这些年, 我的身边忽然多了好些朋友,有一些同我一样,属于能喝点小酒,又爱好美食的人。等到冬至一过,就互约喝酒,吃狗肉。有一回,一好友从山里购得一只十几年的老黑狗,去毛斩成大块,在家里用饭甑大火足足蒸了七八个小时,我们去时。三间五屋里都还弥漫着狗肉的香味。我看着他从饭甑拿出大块的狗肉,忽然间想到了鲁智深,想到他在五台山当了和尚,大闹文殊院,手里拿着这么大块的狗肉直往别的和尚嘴里塞的情景。这顿饭,我们几个人足足吃了四个多小时,喝了七八斤米烧,话说了多少箩筐,那是数也数不清了。现在一想起来,仍觉得这是我一辈子尝到最好吃的狗肉,喝得最多的一次酒,说过最多的一次话。

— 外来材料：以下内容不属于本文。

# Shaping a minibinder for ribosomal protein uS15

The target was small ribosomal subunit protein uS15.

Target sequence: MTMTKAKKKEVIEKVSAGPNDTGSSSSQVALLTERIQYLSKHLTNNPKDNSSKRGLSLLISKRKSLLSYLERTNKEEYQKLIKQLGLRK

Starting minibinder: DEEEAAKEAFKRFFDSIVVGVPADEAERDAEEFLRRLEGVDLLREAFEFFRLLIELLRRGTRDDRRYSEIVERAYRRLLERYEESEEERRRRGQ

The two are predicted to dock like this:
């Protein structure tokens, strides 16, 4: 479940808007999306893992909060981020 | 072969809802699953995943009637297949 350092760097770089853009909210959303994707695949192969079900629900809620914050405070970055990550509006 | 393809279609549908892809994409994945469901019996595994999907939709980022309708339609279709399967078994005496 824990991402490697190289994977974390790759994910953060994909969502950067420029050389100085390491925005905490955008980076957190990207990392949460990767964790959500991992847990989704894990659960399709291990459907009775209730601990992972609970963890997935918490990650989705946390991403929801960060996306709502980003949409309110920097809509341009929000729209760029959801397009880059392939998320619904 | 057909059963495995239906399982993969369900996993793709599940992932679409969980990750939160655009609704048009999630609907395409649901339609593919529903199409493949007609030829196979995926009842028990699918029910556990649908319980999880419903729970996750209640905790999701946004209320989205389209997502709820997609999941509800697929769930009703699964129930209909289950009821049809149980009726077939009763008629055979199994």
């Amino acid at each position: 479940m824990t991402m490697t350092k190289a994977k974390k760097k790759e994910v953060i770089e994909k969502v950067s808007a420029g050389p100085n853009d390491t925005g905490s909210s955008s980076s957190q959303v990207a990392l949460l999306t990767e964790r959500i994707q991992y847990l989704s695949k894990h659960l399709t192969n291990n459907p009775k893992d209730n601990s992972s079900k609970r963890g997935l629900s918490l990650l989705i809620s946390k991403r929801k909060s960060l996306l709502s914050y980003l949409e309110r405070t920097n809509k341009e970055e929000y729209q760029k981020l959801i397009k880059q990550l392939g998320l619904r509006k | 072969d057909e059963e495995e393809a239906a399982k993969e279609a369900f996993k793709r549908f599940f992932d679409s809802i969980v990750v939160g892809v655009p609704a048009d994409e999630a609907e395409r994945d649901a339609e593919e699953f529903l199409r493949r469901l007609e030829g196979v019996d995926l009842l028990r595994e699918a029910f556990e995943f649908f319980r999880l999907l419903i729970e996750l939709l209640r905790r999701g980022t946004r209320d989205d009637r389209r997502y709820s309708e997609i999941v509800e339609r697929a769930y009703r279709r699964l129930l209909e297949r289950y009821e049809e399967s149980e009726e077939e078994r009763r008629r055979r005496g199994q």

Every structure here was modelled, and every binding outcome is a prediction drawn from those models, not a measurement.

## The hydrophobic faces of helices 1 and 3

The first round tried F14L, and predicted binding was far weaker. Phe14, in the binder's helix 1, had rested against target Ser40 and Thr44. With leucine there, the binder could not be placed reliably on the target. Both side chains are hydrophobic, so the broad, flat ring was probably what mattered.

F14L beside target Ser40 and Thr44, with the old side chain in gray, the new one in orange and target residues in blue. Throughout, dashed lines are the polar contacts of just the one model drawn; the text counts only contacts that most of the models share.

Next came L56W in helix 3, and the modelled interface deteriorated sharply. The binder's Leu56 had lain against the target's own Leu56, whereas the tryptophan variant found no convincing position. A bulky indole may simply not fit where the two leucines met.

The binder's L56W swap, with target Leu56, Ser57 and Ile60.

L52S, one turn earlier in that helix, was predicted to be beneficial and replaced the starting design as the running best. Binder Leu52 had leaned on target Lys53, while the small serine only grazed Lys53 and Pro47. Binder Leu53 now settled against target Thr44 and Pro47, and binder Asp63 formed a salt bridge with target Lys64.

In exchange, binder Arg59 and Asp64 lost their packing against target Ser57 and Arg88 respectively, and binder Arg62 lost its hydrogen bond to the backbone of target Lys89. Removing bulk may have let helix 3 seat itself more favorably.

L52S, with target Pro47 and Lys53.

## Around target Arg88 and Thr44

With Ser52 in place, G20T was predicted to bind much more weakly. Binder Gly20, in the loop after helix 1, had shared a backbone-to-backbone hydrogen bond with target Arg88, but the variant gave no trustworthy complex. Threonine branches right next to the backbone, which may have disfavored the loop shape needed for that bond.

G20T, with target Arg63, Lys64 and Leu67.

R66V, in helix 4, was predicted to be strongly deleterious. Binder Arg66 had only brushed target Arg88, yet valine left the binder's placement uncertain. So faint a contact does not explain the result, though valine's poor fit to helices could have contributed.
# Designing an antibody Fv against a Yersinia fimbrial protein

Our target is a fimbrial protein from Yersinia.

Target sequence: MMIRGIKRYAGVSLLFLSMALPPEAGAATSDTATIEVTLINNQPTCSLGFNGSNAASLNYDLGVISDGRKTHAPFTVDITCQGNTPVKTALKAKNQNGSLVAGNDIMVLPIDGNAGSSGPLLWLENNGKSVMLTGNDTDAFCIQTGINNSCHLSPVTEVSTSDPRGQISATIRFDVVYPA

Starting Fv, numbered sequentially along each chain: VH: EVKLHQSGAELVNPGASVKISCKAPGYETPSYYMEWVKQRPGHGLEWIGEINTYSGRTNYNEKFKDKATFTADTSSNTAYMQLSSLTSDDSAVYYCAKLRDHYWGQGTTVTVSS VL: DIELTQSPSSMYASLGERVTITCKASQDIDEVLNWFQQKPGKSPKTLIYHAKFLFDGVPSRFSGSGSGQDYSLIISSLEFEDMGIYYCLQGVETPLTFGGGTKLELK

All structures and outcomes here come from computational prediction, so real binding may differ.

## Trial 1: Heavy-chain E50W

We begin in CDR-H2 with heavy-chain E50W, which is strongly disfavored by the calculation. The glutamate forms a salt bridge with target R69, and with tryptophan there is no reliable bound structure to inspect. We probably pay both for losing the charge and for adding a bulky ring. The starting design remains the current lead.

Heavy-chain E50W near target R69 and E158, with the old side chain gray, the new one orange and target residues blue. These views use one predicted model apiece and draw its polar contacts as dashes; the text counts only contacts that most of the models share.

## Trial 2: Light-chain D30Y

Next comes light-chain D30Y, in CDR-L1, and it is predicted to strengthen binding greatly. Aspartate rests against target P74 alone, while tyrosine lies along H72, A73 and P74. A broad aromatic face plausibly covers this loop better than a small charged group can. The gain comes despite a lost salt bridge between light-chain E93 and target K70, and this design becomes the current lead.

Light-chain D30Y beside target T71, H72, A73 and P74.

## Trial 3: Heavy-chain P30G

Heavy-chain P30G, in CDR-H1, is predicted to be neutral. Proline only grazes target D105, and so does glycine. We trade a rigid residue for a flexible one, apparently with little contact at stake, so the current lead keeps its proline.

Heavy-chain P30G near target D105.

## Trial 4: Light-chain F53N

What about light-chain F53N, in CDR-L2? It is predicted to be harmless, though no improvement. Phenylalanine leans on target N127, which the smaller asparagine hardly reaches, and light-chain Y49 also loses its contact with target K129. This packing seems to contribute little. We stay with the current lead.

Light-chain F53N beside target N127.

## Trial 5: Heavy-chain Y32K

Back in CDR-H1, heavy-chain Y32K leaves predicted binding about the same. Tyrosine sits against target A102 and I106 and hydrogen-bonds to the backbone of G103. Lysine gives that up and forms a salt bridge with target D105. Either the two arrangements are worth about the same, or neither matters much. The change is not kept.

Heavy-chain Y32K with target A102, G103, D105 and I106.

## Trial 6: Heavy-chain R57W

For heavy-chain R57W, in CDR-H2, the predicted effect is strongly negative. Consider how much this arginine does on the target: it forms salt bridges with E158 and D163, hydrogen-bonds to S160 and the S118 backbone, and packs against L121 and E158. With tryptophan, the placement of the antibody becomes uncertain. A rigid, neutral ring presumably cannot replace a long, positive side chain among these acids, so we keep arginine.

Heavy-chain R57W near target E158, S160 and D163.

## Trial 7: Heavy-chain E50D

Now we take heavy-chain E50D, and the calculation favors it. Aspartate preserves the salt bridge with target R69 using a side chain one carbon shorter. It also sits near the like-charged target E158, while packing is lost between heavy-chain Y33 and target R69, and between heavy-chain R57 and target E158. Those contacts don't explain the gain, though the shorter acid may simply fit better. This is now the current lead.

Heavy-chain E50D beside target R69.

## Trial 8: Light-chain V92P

按照遂川人的说法,狗肉是不能上席的。酒席上有狗肉是对他人的不尊重,有“打狗散场”之嫌,但遂川人又偏偏爱食狗肉。于是,狗肉就在熟识的朋友之间,成为席上了珍品。狗肉又叫香肉、地羊。在广东还有“三六香肉”之说。《礼记·月令》中有“孟秋之月……,天子食麻与犬”,“仲秋之月……天子以犬尝麻,先荐寝庙”的文字记载,意思是天子也只有在秋季祭祀时,才与群臣分享狗肉。李时珍《本草纲目》中“九月勿食犬,伤神”之说与元人忽思慧所著《饮膳正要》“犬肉味咸……九月不宜食之,令人损神”义同。但在《本草纲目》中,同样有这样的文字记载:“狗肉:咸,酸,性温,无毒。可以安五脏,补绝伤,轻身益气,宜养肾,补胃气。壮阳,填补精髓。因此遂川人冬季食狗肉,是遵从四时阴阳之变化,人体之需要。狗肉温补,有吃了狗肉暖烘烘,不用棉被可过冬之说。还有喝了狗肉汤,冬天能把棉被当的说法。

现代,有许多人不认同食用狗肉,尤其是一些喜欢小动物,自己也养狗的人家,他们一听说谁在食狗,就咬牙切齿,恨不能当面掀了吃狗肉人的桌子。但应以文字为证,吃狗肉并不是现代才开始,从古到今,中国人食狗肉者大有人在,爱狗肉名留青史的也大有人在。我记忆中的刘邦,还有刘邦的大将樊哙。樊哙不但贩卖狗肉,还对狗肉有自己独特的烹调方法,刘邦为了经常吃到樊哙做的狗肉,还特意将家搬到樊哙的隔壁居住。另一位爱狗肉爱得要命的,就属扬州画家郑板桥了。郑板桥这一辈子,爱狗肉真正是爱到骨子里面,只要人有狗肉相诱,他就会以画相赠。这也怪不得郑板桥会如此热爱,要知道狗肉滚三滚,神仙站不稳。闻到狗肉香,神仙要跳墙。郑板桥不是视仙,他自然闻到狗香,要放下一切,先大快朵颐再说。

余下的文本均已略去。